В небе болталась шлюпка месяца.

– Б..! – опять выругался ротный. Гримаса исказила его лицо.

Приехали на 46-ю. Положили Сапера на плащ-палатку и понесли в кунг – к врачу. Тот минут пять возился, слушал пульс, осматривал рану.

Наконец открыл дверь, вышел на улицу, сказал:

– Все… Пуля пробила шейные позвонки… Перелом основания черепа… Кровоизлияние в мозг… Все.

Сапера вынесли на свежий воздух и опять положили на броню.

Он был похож на гранату, из которой вытащили запал.

В небе висели осветительные бомбы, и лицо Сапера было хорошо видно.

Кожа его стала похожа на лист вощеной бумаги. Из носа и ушей все еще шла кровь.
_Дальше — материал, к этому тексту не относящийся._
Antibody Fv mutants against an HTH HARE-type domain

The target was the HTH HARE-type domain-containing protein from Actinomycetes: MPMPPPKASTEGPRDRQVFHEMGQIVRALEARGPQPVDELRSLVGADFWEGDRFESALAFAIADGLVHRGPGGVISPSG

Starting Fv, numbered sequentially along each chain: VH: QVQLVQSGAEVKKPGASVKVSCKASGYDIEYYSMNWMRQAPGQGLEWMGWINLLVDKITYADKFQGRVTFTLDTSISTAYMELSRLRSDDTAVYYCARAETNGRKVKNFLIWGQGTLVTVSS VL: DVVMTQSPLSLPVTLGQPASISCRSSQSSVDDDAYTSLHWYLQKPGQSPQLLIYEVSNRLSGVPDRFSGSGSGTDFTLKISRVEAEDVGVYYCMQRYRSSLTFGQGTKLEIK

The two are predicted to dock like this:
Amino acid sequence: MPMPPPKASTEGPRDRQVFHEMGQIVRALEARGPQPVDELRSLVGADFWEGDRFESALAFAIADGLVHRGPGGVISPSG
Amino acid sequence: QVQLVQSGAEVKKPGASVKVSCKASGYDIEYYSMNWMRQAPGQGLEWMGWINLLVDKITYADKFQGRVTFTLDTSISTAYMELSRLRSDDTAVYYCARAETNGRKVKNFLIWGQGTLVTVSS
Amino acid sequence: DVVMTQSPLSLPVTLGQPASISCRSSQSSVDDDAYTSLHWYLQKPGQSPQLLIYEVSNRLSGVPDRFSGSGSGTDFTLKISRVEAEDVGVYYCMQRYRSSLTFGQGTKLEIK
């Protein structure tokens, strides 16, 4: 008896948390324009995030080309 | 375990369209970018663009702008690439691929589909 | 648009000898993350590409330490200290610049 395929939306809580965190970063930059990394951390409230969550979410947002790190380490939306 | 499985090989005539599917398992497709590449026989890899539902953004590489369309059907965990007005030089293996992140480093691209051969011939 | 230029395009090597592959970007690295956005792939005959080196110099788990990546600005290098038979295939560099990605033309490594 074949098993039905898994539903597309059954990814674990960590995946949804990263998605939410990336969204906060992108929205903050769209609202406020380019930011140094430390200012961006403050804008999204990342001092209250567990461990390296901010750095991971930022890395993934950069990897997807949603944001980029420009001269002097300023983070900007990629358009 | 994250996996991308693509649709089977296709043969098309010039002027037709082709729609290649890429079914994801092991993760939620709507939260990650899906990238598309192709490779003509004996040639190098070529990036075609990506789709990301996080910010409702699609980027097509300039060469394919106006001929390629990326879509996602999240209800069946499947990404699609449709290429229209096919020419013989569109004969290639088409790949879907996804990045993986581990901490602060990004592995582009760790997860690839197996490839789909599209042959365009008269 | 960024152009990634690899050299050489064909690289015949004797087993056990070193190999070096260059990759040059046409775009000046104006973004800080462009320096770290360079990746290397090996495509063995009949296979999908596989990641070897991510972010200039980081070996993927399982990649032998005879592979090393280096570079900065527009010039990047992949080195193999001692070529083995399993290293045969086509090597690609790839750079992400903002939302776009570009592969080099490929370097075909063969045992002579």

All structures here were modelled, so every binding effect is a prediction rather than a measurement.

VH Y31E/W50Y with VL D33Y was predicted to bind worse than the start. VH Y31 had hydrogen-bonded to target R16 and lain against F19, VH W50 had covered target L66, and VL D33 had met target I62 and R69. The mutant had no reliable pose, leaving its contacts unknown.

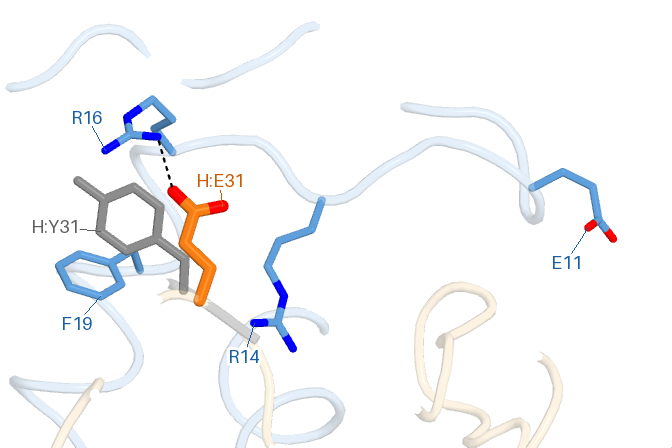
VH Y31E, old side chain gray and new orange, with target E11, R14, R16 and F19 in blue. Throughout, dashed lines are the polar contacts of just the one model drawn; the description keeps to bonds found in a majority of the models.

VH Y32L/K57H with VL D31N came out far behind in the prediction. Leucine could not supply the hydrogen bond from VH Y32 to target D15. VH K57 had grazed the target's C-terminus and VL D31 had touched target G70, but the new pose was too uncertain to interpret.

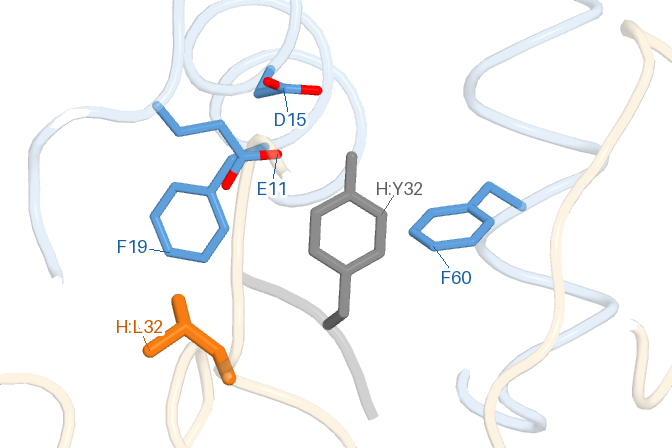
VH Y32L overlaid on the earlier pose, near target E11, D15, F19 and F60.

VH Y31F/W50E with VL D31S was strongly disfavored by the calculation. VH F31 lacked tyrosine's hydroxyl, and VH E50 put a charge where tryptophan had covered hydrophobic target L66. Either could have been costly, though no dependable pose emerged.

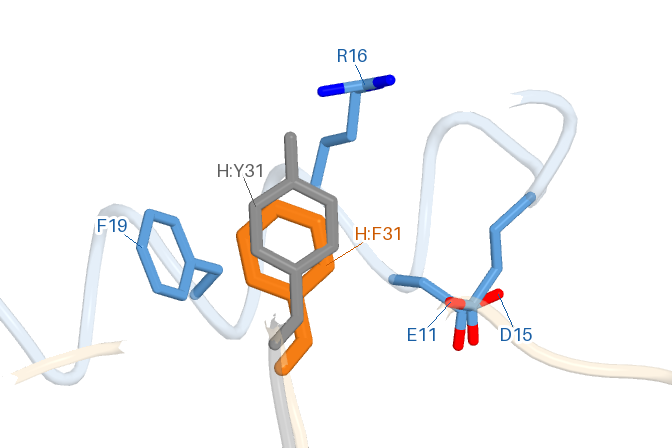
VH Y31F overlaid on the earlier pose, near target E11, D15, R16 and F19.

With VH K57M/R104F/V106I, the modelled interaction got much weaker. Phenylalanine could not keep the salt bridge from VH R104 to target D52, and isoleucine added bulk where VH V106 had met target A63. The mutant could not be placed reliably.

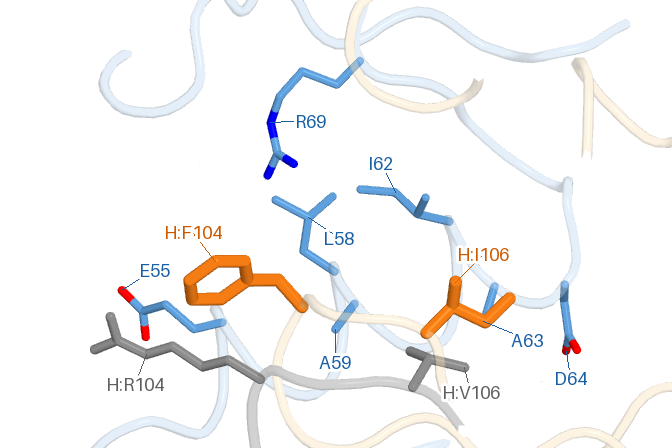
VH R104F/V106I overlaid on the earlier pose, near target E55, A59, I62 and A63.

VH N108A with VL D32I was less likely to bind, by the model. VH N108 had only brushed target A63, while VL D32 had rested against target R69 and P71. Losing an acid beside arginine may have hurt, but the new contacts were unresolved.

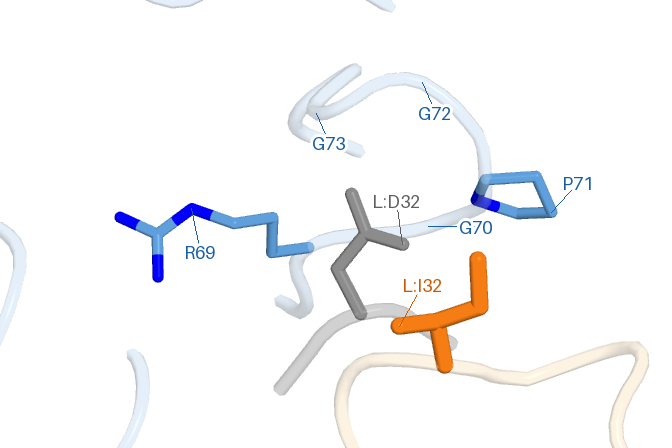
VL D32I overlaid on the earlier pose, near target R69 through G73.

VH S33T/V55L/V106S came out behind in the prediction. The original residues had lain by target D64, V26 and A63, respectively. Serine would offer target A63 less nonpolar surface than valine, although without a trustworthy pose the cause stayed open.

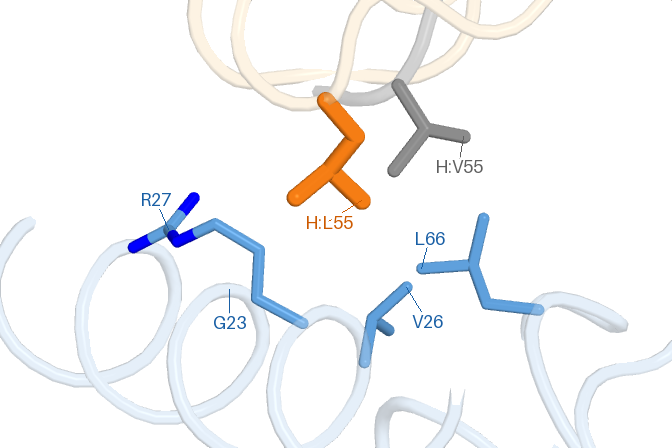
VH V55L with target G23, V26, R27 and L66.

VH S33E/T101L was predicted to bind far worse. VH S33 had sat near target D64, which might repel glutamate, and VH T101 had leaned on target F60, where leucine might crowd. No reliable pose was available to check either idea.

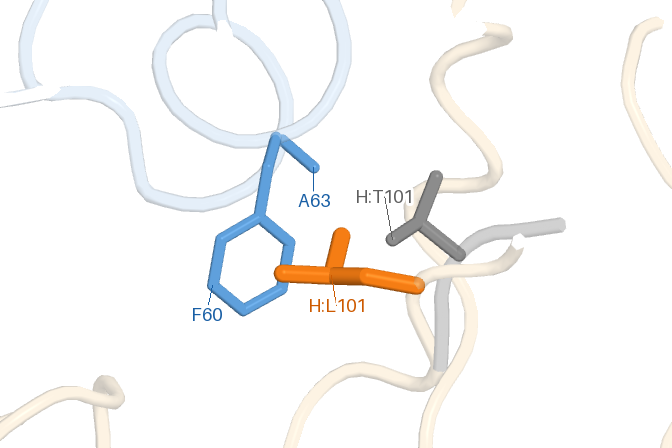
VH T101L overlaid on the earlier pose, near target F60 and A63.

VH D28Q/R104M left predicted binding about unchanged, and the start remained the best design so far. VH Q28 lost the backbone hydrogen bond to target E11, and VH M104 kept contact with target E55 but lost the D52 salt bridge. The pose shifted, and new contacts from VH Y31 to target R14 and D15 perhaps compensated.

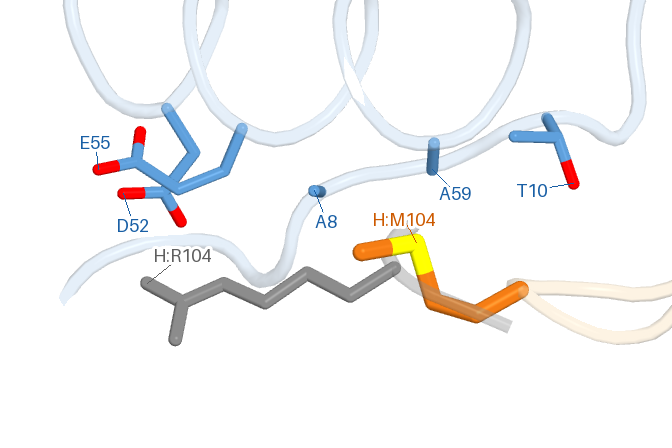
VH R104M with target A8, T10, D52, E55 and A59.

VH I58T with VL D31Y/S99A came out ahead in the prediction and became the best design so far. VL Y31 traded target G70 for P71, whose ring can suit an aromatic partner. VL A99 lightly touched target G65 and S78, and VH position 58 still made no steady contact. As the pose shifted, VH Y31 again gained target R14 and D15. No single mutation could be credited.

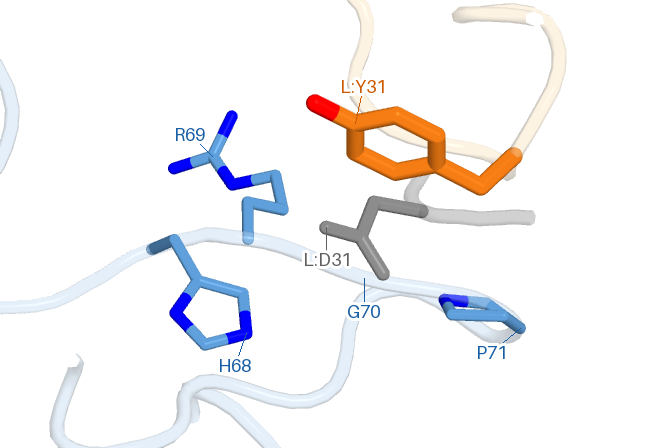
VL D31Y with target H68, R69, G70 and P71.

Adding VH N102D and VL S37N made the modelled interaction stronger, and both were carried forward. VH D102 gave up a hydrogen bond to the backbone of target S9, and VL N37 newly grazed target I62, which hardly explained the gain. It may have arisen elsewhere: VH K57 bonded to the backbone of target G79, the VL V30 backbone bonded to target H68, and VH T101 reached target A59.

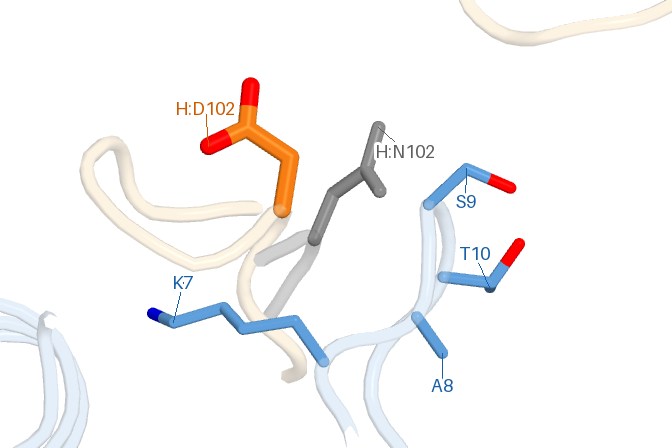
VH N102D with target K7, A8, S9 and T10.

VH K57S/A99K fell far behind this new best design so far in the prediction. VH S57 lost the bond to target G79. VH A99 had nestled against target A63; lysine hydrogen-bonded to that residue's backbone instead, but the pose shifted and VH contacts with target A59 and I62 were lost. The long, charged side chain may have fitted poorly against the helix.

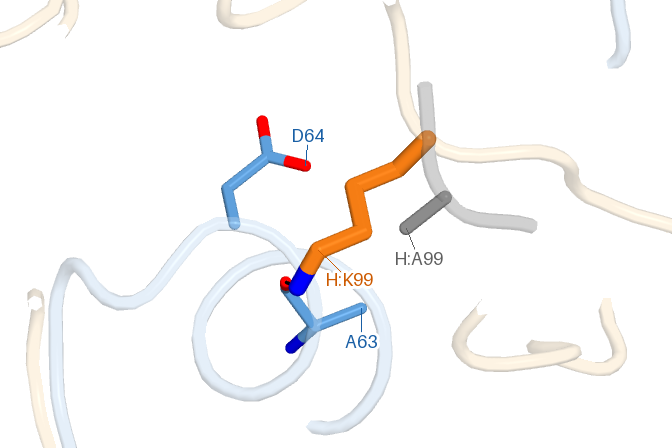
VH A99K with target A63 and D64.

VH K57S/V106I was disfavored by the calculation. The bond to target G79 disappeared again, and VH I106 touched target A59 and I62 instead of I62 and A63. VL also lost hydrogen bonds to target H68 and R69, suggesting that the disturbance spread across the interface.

В глазах отражалось небо – то небо, каким оно было двадцать минут назад.

– Закройте ему глаза и накройте лицо, – сказал кто-то.
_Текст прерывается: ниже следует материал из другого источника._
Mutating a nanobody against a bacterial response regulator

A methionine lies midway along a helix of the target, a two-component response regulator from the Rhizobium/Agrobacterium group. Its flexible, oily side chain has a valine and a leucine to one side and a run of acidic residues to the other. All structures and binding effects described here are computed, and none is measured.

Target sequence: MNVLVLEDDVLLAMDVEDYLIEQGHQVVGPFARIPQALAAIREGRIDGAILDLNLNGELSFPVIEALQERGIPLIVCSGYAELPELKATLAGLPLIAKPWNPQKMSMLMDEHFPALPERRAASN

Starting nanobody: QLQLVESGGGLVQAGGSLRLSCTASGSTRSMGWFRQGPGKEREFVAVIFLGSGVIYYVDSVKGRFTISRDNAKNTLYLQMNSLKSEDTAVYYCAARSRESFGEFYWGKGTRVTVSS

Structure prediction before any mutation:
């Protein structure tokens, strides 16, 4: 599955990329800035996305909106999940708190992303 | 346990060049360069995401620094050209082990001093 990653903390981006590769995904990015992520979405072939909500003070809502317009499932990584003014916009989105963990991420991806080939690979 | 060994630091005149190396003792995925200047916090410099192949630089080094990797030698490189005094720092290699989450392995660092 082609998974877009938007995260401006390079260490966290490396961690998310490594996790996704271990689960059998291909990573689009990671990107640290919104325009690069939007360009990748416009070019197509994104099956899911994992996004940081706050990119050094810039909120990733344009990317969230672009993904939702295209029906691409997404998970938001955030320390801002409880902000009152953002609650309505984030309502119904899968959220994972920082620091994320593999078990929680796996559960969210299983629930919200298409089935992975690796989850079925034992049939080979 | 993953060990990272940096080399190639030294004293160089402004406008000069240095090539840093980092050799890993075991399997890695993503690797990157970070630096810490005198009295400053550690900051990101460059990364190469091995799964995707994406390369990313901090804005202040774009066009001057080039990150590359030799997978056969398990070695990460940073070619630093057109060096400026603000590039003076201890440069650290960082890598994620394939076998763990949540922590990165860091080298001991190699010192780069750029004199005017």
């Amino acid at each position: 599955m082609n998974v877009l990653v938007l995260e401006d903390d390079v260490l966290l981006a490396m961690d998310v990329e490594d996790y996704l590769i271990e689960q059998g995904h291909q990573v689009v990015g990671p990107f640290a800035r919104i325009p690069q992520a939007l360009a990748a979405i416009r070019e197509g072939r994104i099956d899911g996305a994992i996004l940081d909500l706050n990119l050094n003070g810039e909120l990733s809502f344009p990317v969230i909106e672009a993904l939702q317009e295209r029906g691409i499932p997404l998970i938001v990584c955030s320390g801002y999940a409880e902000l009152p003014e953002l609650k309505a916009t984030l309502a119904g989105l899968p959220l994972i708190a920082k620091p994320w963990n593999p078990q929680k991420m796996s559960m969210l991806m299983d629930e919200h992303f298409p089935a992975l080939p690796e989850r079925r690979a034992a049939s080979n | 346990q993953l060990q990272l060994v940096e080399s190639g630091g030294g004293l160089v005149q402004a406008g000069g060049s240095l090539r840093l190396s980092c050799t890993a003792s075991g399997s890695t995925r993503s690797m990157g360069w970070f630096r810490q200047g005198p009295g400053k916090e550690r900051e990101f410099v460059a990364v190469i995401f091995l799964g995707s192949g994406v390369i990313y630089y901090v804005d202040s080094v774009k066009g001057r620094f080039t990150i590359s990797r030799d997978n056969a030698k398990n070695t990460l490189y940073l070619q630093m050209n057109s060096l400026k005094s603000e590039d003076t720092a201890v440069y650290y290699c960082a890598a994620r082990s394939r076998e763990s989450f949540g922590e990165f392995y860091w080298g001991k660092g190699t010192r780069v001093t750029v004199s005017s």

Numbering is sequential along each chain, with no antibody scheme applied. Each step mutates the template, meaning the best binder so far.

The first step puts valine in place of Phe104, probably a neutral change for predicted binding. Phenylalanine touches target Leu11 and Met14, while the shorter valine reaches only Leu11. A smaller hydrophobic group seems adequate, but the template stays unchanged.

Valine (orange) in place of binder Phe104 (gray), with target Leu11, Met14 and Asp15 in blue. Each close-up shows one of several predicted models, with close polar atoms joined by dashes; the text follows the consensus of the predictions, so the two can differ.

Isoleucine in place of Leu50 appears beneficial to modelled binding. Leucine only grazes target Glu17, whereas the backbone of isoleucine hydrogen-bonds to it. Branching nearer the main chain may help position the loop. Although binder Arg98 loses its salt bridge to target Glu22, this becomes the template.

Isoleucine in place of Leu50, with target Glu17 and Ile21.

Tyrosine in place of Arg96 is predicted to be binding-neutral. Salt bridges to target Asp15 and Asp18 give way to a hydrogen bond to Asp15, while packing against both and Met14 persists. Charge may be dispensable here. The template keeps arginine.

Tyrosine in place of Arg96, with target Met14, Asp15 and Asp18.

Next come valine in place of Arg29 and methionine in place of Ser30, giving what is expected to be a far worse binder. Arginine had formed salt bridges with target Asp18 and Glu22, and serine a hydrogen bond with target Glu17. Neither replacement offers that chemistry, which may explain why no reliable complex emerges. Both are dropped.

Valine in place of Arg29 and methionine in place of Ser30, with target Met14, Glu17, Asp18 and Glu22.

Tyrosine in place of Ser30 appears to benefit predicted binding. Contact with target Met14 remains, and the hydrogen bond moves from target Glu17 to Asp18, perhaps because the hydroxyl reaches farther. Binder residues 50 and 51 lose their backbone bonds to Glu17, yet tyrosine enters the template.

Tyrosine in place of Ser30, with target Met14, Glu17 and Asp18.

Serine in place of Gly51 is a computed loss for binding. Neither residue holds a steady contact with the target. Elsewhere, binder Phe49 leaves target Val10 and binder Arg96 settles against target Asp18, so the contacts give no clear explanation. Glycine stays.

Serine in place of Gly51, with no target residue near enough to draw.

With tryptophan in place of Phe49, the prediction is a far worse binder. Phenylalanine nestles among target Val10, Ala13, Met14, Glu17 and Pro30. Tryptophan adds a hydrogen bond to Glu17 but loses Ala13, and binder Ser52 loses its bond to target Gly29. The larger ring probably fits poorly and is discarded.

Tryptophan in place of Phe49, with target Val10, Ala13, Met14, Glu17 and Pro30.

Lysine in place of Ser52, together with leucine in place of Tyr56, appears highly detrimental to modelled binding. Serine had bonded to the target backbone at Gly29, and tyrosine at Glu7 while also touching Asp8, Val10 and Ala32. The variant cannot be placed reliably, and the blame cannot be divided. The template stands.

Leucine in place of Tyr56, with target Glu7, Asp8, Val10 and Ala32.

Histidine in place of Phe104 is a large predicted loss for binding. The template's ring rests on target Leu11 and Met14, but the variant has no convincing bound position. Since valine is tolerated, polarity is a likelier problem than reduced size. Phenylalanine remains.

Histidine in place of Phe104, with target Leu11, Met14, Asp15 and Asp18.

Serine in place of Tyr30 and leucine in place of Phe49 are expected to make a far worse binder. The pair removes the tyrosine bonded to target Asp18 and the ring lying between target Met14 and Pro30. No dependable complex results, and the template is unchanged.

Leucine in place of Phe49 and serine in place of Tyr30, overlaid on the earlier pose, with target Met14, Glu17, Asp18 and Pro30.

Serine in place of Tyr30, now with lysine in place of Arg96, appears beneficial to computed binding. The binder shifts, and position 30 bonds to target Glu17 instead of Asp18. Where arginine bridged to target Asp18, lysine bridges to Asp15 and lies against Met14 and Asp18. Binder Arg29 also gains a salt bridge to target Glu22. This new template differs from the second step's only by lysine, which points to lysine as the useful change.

Сапера завернули в одеяло, подложив под него носилки.

Через пять минут одеяло припорошил снег.

***

Вокруг БМП с телом Сапера кольцом стояли солдаты.

Курили.

В глазах одного застыл вопрос; «Сапер, почему – тебя?»

В глазах другого: «Прощай».

В глазах третьего: «Лучше – тебя, чем меня».

В глазах четвертого: «Если не повезет, скоро встретимся».

В глазах пятого: «Б…»

В глазах ротного – слезы.

Никто из них не хотел стать ПОСЛЕДНИМ СОВЕТСКИМ СОЛДАТОМ, УБИТЫМ В АФГАНИСТАНЕ.

Сапер взял это на себя и тем самым спас несколько десятков тысяч людей, которые в тот момент все еще оставались на земле Афганистана.

А заодно поставил точку на этой войне.